I say all that to say this: my womb, my heart, and my arms are empty. There are going to be so many of you who have babies who are going to cry every time you try to put him or her down. Or they’ll cry for no reason even if you’re holding them and you’ve fed them, burped them, changed them…everything. And inevitably you’re going to cry too, because you will feel so helpless and so frustrated and so clueless, and you’ll want to scream, “Why won’t you stop crying?!” You’re going to be exhausted and angry and fed up and all you’re going to want in this world is just a little time to yourself so you can sleep or shower or or eat whatever. I know, because I’ve been there with my son. But I will never be there with my daughter. And I would give anything to suffer as only a mother (or father) can in those dark moments of parenthood with her, my dear Eleanor.

 

But please just remember, while you’re awake at 3am because you have a baby in your arms keeping you up that late, I’m up at 3am because I don’t.

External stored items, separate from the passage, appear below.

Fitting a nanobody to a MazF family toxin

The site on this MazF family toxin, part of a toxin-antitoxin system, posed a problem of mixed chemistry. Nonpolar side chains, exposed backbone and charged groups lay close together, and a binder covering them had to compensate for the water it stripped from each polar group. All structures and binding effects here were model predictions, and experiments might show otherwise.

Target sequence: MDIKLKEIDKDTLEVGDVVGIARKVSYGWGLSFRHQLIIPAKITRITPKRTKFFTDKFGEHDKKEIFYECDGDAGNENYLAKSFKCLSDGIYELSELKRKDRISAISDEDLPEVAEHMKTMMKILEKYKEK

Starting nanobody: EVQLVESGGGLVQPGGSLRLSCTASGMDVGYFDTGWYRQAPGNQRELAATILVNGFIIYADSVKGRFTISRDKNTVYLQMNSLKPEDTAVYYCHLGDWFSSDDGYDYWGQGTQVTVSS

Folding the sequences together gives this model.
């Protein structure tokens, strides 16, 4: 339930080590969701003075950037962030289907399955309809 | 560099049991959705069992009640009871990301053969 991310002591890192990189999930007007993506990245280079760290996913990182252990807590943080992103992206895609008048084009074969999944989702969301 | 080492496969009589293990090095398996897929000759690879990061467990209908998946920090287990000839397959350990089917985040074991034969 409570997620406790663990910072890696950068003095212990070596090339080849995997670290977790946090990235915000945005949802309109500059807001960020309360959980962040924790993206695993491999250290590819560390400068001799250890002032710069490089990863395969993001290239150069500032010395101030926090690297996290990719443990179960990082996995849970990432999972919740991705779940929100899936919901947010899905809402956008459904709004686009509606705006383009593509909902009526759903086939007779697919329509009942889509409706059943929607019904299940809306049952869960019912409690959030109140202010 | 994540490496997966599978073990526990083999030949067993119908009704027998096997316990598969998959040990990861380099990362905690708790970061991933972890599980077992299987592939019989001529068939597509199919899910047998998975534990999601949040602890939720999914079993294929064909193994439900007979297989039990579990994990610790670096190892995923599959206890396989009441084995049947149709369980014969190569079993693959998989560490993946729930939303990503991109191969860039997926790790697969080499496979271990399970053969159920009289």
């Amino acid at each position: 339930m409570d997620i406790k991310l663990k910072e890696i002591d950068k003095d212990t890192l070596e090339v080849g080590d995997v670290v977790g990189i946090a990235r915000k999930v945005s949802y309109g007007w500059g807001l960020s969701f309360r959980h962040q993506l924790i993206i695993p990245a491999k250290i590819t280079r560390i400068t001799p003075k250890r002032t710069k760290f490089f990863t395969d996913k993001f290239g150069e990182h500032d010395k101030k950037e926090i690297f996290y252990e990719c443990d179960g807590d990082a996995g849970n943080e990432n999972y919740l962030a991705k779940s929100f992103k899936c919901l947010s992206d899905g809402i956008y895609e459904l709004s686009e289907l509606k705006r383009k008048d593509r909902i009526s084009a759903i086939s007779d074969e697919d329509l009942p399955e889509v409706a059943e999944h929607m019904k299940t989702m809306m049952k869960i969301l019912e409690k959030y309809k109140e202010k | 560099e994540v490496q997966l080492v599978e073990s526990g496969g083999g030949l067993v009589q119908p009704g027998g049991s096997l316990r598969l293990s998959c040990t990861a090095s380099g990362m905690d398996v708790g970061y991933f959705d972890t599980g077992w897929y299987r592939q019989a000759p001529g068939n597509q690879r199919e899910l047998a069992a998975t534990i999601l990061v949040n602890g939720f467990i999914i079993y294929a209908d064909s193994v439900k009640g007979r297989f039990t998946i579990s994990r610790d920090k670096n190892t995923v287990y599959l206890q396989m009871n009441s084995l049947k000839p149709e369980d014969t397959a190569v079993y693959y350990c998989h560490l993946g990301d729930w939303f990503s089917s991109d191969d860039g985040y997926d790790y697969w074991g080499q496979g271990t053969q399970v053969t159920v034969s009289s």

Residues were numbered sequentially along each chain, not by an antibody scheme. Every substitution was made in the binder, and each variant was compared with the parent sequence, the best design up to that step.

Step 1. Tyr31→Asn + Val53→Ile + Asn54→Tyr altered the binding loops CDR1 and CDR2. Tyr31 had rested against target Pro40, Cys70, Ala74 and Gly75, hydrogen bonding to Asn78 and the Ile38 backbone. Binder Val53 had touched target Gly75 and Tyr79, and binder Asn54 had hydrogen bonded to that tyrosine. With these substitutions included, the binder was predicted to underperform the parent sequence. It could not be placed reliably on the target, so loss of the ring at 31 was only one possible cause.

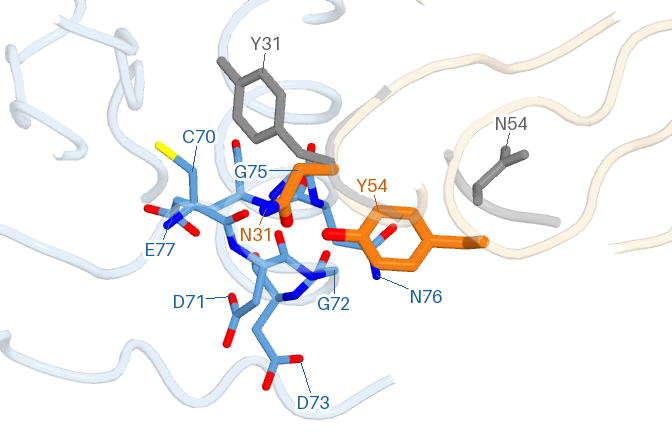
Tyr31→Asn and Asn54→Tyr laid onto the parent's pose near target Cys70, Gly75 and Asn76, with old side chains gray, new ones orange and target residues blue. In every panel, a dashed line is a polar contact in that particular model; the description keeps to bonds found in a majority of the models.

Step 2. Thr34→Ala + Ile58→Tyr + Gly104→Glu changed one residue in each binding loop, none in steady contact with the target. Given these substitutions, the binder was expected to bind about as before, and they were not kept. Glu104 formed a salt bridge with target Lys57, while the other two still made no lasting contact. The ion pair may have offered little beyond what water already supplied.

And I would give anything in this world to have a baby spitting up on me, being colicky for all hours of the day and night, screaming, not letting me put her down, cracking my nipples from breastfeeding, keeping me up all night. Instead, I have a stitched nether region, painfully engorged breasts no baby will suckle from, a flabby stomach, an empty womb, and blood that will continue to pour out of me for who knows how many more weeks. As if her death and birth wasn’t traumatic enough, I still have to live with the physical effects all these many days later.

 

All I ask of you is when you have your dark moments with your baby – when you’re at your wits’ end and feel like you can’t go on anymore when you’re only getting an hour or two of sleep a night – instead of begging your child to go to sleep and being swallowed up in your frustration and exhaustion, find the tiniest bit of strength within you to keep going, and say a prayer of gratitude for your child, as difficult as it may be in that moment. And if you would, say a prayer for me and all the mothers whose children were taken from them too soon. Say a prayer for my sweet, sweet Eleanor who never got to know life outside my womb.

 

Please. Do it for Eleanor. And do it for her mommy who loves her and misses her beyond measure.